[Task details]
Beneath this task are the entries; from the line with "Designer: Lower, in" through the last one, transcribe every line exactly and nothing else, skipping pictures.

[Supplied data — start]

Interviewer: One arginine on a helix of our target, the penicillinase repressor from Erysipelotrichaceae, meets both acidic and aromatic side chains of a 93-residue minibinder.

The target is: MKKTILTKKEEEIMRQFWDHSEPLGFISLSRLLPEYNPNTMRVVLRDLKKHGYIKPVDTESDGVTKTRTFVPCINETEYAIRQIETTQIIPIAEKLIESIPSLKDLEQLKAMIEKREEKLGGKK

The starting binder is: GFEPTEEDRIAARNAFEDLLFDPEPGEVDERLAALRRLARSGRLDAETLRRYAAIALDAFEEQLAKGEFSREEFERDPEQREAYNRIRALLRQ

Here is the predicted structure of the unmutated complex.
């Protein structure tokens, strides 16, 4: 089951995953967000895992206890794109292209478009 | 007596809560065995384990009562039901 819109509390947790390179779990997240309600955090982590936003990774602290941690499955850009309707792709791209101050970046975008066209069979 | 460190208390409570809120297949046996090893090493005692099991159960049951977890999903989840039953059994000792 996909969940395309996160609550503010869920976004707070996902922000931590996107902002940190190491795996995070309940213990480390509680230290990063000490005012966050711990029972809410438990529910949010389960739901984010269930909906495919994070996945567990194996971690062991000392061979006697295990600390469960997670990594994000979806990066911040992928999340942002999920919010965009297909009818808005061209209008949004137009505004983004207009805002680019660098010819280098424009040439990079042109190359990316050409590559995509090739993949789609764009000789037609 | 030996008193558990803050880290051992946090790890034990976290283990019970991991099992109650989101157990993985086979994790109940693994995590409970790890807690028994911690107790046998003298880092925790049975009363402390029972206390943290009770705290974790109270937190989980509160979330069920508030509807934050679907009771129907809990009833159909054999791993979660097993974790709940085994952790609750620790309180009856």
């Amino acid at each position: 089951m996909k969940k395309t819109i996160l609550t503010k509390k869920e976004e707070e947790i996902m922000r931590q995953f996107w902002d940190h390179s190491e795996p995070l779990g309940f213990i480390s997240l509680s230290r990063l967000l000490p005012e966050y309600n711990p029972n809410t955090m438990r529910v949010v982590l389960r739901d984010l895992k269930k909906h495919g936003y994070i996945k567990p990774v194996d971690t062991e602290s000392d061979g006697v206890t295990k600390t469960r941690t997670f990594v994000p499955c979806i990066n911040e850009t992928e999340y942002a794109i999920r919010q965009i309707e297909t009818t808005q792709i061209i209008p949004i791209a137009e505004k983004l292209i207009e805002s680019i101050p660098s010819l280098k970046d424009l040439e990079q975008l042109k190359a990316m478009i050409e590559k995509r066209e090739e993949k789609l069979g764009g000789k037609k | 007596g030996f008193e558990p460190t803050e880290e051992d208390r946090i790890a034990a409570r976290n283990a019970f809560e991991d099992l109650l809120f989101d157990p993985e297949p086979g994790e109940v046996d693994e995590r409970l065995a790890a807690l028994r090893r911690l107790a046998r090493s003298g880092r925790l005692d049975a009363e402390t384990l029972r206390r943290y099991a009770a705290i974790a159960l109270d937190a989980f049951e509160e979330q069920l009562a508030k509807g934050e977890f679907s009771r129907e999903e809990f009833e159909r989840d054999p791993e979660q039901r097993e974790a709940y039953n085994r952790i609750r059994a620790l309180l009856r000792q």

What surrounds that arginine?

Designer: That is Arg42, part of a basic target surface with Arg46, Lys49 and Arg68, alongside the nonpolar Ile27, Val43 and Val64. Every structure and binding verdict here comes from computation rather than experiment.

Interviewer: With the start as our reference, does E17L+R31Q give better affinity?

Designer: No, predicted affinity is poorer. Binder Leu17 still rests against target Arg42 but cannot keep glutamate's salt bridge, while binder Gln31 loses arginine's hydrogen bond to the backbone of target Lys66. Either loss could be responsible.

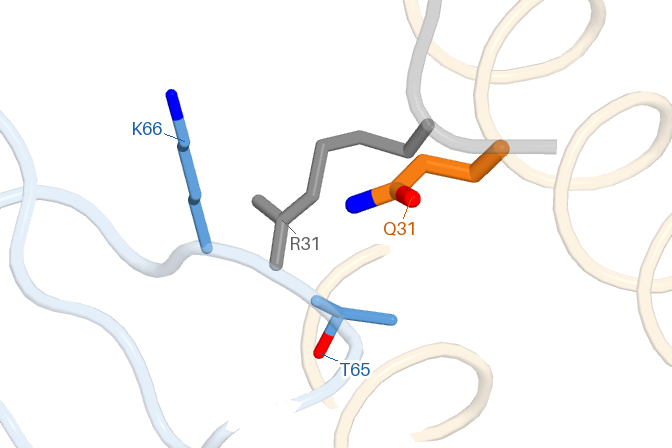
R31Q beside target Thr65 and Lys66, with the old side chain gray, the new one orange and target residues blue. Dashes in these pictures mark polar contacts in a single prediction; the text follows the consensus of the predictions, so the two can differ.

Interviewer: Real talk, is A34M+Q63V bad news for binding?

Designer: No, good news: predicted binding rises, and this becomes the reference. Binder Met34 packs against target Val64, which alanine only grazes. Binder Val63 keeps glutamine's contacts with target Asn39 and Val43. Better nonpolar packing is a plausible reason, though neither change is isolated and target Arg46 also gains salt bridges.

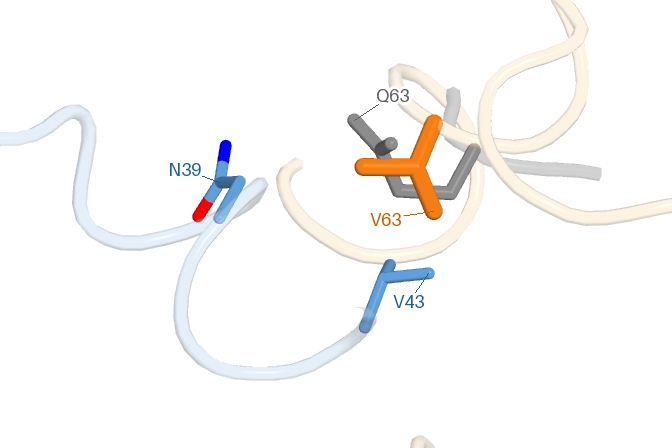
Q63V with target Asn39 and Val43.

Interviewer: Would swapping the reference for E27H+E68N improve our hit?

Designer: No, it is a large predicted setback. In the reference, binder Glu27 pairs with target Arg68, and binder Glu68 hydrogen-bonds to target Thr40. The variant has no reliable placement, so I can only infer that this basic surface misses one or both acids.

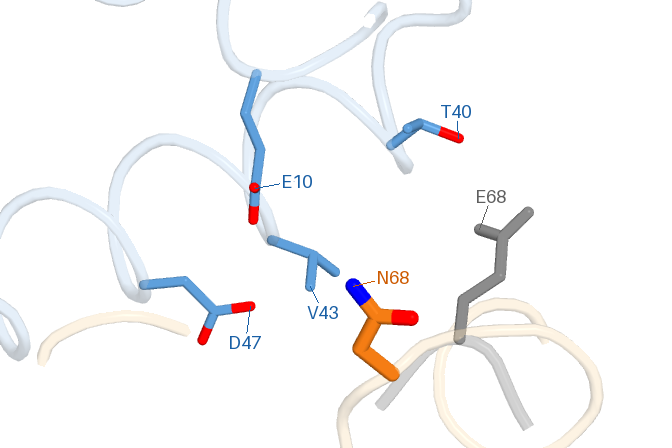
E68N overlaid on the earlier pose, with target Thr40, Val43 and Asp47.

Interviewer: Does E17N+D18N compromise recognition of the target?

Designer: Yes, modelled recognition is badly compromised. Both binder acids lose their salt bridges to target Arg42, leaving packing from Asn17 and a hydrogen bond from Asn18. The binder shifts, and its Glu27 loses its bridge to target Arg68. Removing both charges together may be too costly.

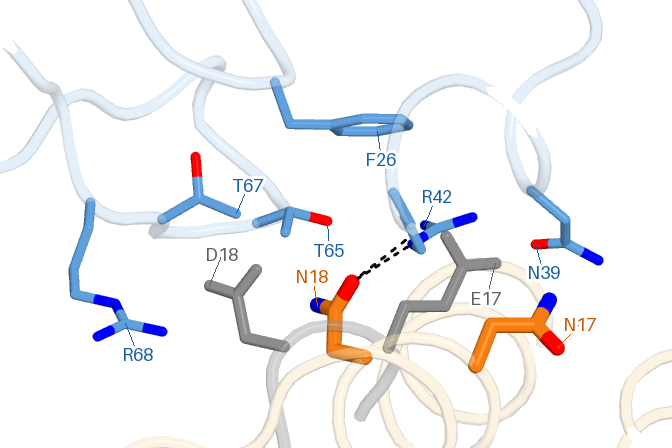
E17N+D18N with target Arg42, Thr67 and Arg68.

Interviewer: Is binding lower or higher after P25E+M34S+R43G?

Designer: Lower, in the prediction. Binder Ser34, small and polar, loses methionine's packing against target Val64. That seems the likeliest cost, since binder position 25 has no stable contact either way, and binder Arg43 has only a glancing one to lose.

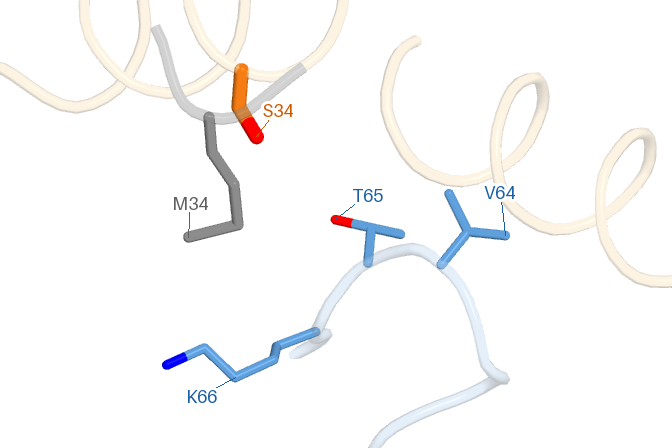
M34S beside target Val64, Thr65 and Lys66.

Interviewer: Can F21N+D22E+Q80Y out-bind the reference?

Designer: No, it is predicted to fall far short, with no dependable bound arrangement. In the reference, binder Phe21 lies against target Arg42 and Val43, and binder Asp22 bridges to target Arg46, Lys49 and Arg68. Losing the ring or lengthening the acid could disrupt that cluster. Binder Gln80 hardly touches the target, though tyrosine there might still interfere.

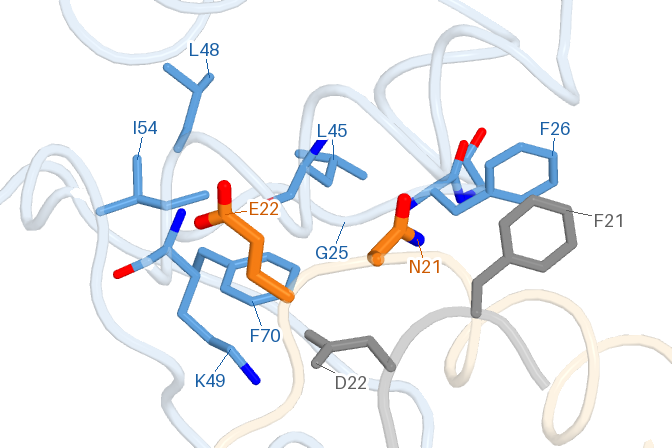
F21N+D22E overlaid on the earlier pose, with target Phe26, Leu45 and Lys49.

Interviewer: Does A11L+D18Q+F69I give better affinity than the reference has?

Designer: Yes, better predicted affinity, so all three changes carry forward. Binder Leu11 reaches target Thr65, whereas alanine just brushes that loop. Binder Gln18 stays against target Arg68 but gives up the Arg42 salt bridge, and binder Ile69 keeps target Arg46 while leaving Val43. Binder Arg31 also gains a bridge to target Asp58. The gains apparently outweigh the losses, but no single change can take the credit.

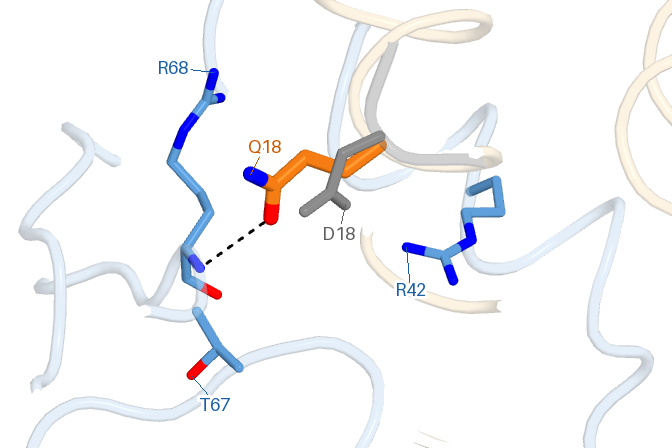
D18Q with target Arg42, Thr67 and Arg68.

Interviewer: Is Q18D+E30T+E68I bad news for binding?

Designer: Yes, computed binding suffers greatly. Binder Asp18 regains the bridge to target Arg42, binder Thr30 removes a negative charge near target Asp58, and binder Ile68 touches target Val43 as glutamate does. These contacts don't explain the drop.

[Supplied data — finish]

[Your solution]
Designer: Lower, in the prediction. Binder Ser34, small and polar, loses methionine's packing against target Val64. That seems the likeliest cost, since binder position 25 has no stable contact either way, and binder Arg43 has only a glancing one to lose.

M34S beside target Val64, Thr65 and Lys66.

Interviewer: Can F21N+D22E+Q80Y out-bind the reference?

Designer: No, it is predicted to fall far short, with no dependable bound arrangement. In the reference, binder Phe21 lies against target Arg42 and Val43, and binder Asp22 bridges to target Arg46, Lys49 and Arg68. Losing the ring or lengthening the acid could disrupt that cluster. Binder Gln80 hardly touches the target, though tyrosine there might still interfere.

F21N+D22E overlaid on the earlier pose, with target Phe26, Leu45 and Lys49.

Interviewer: Does A11L+D18Q+F69I give better affinity than the reference has?

Designer: Yes, better predicted affinity, so all three changes carry forward. Binder Leu11 reaches target Thr65, whereas alanine just brushes that loop. Binder Gln18 stays against target Arg68 but gives up the Arg42 salt bridge, and binder Ile69 keeps target Arg46 while leaving Val43. Binder Arg31 also gains a bridge to target Asp58. The gains apparently outweigh the losses, but no single change can take the credit.

D18Q with target Arg42, Thr67 and Arg68.

Interviewer: Is Q18D+E30T+E68I bad news for binding?

Designer: Yes, computed binding suffers greatly. Binder Asp18 regains the bridge to target Arg42, binder Thr30 removes a negative charge near target Asp58, and binder Ile68 touches target Val43 as glutamate does. These contacts don't explain the drop.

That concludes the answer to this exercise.